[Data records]
....................

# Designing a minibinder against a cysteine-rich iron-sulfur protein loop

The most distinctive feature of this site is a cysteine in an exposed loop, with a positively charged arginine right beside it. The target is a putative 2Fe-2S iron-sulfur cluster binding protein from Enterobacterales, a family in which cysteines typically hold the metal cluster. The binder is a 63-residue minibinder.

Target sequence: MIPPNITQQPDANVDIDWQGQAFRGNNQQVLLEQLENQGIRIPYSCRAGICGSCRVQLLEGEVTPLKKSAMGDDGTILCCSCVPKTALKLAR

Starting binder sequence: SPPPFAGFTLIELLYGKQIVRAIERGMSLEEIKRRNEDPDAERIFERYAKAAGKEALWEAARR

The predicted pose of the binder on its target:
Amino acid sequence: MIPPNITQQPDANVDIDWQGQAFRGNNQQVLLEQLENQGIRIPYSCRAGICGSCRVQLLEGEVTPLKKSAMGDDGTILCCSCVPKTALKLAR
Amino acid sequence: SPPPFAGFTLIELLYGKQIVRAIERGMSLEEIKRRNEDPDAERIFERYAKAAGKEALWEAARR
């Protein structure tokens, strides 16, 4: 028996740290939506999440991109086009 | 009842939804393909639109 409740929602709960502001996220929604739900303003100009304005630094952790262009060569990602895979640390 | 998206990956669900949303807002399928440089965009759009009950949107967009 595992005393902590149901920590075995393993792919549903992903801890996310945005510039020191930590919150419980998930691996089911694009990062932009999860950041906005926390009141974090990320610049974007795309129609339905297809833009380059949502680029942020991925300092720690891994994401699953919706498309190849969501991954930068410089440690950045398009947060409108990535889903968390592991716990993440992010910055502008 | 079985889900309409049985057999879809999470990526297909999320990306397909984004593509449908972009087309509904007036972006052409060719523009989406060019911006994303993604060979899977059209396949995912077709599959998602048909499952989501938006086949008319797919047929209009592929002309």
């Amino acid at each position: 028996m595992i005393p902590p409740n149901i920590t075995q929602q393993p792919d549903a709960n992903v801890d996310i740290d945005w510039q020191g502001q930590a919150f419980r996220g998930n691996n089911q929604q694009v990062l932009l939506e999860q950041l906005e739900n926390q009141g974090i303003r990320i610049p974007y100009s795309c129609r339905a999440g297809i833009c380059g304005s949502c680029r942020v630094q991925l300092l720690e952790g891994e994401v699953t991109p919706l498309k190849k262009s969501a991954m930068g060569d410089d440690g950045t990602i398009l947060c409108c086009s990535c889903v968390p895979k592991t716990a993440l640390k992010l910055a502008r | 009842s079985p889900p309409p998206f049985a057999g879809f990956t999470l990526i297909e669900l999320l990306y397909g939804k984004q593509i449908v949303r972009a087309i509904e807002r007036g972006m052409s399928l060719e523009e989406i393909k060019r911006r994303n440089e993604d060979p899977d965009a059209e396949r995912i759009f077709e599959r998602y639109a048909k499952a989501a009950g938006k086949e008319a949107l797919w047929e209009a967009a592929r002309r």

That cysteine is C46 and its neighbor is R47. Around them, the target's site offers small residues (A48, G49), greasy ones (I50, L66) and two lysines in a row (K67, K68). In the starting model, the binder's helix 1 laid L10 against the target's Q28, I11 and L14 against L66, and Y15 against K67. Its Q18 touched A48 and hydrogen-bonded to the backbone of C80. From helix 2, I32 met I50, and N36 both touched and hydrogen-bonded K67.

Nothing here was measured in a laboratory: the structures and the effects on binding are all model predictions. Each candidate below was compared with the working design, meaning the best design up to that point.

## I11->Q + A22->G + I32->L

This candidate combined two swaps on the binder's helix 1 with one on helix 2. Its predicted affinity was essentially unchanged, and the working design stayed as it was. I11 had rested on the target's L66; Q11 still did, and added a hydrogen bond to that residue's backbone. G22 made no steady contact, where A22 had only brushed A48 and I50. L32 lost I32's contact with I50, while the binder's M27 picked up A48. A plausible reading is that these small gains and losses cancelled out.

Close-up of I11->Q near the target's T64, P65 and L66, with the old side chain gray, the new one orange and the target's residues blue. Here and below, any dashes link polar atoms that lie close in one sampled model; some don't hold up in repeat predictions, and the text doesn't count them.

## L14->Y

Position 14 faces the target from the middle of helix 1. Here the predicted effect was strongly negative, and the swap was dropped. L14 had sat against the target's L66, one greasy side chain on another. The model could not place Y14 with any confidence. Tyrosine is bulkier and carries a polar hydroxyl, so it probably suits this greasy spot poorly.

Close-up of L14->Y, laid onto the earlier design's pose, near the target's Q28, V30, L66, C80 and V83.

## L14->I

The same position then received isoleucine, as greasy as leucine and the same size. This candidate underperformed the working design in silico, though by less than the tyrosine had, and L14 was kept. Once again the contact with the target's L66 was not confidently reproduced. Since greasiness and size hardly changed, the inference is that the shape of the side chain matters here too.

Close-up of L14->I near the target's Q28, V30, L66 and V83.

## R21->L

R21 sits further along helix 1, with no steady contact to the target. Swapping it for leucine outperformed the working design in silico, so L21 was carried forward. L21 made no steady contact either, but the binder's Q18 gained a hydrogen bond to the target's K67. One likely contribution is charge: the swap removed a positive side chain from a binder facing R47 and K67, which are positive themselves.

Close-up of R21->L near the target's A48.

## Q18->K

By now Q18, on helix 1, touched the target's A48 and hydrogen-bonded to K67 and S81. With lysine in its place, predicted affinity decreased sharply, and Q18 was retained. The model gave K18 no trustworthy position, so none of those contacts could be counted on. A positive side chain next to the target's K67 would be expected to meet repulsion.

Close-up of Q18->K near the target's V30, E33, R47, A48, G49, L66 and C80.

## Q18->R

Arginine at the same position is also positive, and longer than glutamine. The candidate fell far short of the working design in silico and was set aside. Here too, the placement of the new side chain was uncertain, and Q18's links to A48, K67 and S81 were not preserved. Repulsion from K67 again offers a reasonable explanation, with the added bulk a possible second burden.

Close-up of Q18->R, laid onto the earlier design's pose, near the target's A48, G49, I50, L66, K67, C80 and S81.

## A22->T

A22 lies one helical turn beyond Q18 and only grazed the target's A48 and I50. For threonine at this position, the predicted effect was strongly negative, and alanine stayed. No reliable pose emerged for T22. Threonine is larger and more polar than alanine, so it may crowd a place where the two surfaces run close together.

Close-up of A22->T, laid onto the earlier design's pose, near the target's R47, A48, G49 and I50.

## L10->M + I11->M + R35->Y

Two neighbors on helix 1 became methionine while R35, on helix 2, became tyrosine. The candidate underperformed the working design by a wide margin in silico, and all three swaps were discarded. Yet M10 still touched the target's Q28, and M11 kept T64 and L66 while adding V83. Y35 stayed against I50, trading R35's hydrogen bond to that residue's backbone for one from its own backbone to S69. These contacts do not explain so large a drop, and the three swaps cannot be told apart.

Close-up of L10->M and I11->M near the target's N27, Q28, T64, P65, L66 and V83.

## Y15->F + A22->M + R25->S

....................

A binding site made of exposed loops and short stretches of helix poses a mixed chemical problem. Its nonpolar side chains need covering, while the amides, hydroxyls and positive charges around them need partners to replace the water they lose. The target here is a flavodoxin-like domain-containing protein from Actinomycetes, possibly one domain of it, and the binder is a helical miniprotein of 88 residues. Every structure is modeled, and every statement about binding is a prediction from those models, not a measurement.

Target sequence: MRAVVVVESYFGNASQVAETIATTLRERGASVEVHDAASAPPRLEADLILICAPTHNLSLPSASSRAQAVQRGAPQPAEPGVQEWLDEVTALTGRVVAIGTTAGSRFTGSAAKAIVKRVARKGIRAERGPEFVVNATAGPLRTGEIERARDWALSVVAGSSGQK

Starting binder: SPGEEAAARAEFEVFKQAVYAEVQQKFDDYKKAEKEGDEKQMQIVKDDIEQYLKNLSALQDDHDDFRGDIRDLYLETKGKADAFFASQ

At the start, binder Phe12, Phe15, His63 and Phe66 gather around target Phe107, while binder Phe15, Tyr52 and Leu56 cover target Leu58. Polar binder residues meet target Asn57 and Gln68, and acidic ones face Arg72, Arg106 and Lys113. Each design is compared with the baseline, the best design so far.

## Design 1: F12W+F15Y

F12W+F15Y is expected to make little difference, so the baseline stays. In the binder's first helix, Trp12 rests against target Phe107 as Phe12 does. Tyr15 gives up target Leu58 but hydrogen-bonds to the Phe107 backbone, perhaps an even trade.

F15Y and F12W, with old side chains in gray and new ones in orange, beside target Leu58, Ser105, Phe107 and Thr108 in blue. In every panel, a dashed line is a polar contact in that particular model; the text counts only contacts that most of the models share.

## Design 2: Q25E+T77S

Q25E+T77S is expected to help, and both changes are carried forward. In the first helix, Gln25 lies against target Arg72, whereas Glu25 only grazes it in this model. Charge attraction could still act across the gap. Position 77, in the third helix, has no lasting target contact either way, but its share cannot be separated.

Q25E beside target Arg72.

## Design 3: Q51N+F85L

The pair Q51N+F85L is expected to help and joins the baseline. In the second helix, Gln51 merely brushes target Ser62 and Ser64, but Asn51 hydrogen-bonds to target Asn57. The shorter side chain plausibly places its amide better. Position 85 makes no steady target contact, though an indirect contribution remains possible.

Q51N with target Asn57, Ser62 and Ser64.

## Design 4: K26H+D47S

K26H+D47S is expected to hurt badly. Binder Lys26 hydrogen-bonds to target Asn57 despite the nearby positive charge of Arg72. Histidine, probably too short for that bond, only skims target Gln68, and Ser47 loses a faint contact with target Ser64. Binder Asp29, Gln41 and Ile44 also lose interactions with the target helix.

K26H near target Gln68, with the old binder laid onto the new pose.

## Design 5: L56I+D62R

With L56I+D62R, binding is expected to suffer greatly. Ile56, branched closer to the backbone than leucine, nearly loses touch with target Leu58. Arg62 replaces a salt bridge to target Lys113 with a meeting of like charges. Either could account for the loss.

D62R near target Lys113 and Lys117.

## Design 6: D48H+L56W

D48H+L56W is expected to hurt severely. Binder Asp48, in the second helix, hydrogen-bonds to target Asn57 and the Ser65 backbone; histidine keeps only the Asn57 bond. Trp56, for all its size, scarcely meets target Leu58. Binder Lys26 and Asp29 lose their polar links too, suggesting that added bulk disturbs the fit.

....................

PROMPT
Copy all lines from the data above that contain the word "below".

EXERCISE ANSWER
Nothing here was measured in a laboratory: the structures and the effects on binding are all model predictions. Each candidate below was compared with the working design, meaning the best design up to that point.
Close-up of I11->Q near the target's T64, P65 and L66, with the old side chain gray, the new one orange and the target's residues blue. Here and below, any dashes link polar atoms that lie close in one sampled model; some don't hold up in repeat predictions, and the text doesn't count them.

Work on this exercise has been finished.